I numeri legati al lavoro notturno e festivo e le differenze tra sessi

Per snocciola un po’ di numeri legati agli straordinari, non pagati o comunque corrisposti, l’Inapp ha analizzato un campione di 45mila individui che fa riferimento al 2021. Ebbene, le percentuali parlano chiaro. Il 15,9% dei lavoratori dipendenti totali è obbligato a lavorare oltre l’orario stabilito dal contratto senza alcuna retribuzione aggiuntiva.

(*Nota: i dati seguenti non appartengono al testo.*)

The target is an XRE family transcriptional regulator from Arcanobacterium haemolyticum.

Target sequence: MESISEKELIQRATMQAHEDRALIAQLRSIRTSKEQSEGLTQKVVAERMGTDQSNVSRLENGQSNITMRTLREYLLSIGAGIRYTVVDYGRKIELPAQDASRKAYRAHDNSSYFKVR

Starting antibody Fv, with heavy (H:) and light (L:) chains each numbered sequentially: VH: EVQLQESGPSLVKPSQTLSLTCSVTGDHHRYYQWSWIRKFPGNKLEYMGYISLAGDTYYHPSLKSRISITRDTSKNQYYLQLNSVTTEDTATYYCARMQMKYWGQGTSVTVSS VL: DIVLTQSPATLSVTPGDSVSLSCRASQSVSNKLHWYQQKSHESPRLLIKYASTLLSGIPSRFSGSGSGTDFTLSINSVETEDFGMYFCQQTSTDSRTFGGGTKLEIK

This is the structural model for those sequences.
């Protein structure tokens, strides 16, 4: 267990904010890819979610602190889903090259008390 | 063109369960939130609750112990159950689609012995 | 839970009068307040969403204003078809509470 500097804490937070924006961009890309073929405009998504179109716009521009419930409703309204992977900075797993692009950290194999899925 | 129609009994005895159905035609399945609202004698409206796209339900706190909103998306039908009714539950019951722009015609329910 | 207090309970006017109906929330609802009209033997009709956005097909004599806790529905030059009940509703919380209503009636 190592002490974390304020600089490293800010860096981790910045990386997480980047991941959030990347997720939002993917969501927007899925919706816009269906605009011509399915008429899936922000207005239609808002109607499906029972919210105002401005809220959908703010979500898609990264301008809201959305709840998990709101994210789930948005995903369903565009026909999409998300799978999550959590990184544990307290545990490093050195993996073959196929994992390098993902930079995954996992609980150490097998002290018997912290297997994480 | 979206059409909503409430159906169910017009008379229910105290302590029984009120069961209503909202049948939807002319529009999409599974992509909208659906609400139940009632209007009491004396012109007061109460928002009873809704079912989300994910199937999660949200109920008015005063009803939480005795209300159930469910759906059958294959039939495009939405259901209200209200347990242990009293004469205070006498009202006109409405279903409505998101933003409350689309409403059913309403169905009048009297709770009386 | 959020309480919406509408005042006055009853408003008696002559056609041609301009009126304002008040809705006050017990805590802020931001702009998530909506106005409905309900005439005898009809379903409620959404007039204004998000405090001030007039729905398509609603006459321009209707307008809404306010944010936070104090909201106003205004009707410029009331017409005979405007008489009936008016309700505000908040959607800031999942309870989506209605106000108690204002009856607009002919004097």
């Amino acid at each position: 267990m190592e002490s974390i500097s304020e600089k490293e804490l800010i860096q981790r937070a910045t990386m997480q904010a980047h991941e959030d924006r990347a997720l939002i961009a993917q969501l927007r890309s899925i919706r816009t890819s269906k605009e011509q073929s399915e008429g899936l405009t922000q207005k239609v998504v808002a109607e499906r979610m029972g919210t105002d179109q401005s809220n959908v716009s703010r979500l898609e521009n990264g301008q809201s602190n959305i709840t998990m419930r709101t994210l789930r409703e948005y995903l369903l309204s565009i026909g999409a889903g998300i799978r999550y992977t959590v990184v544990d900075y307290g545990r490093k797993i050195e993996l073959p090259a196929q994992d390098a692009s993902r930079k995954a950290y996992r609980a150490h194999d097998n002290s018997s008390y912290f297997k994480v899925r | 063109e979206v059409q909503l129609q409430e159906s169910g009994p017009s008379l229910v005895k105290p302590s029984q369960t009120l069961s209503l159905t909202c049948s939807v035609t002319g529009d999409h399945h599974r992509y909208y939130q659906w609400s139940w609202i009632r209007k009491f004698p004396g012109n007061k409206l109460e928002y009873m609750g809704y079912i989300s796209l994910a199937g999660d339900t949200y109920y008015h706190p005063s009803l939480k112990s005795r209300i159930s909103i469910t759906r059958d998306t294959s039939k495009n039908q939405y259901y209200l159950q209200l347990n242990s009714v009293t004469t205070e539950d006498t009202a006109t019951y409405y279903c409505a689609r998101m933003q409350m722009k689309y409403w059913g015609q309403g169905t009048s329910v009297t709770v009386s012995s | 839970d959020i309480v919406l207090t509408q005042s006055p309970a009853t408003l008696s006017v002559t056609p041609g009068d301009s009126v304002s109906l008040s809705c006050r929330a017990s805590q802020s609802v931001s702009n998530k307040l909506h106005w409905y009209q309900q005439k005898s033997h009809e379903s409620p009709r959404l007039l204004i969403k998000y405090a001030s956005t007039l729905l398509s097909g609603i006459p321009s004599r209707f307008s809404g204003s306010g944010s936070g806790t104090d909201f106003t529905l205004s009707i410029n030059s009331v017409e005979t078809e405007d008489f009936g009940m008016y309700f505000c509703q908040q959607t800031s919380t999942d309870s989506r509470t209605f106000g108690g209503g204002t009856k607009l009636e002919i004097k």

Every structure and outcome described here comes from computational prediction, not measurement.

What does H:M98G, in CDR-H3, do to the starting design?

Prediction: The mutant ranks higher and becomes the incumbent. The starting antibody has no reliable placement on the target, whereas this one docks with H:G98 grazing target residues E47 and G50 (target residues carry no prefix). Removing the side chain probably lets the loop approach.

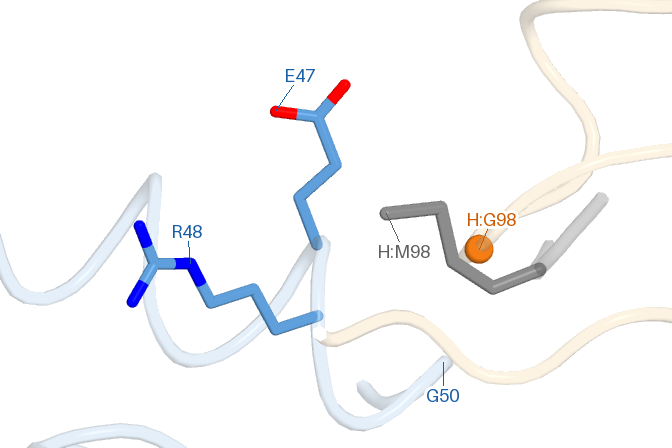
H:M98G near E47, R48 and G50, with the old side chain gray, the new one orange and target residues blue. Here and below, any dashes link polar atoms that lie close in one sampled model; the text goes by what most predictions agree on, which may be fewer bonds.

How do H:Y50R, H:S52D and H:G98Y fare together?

Un vero e proprio sfruttamento su cui purtroppo sono in troppi a chiudere un occhio. In molti ambienti è considerato poco professionale ribellarsi a queste dinamiche, con conseguenze disastrose sulla qualità della vita dei dipendenti.

Proseguendo con l’analisi, il 18,6% dei dipendenti (ovvero 3,2 miliardi di persone) lavora sia di notte che nei festivi. Il 9,1% di essi anche il sabato e i festivi (ma non la notte). Il 19,3% di questi, invece, lavora anche la notte (ma non di sabato o festivi). Dati che, secondo i responsabili della ricerca, vanno contestualizzati con la diffusione dello smart working, ma comunque assicurano una fotografia precisa sul fenomeno.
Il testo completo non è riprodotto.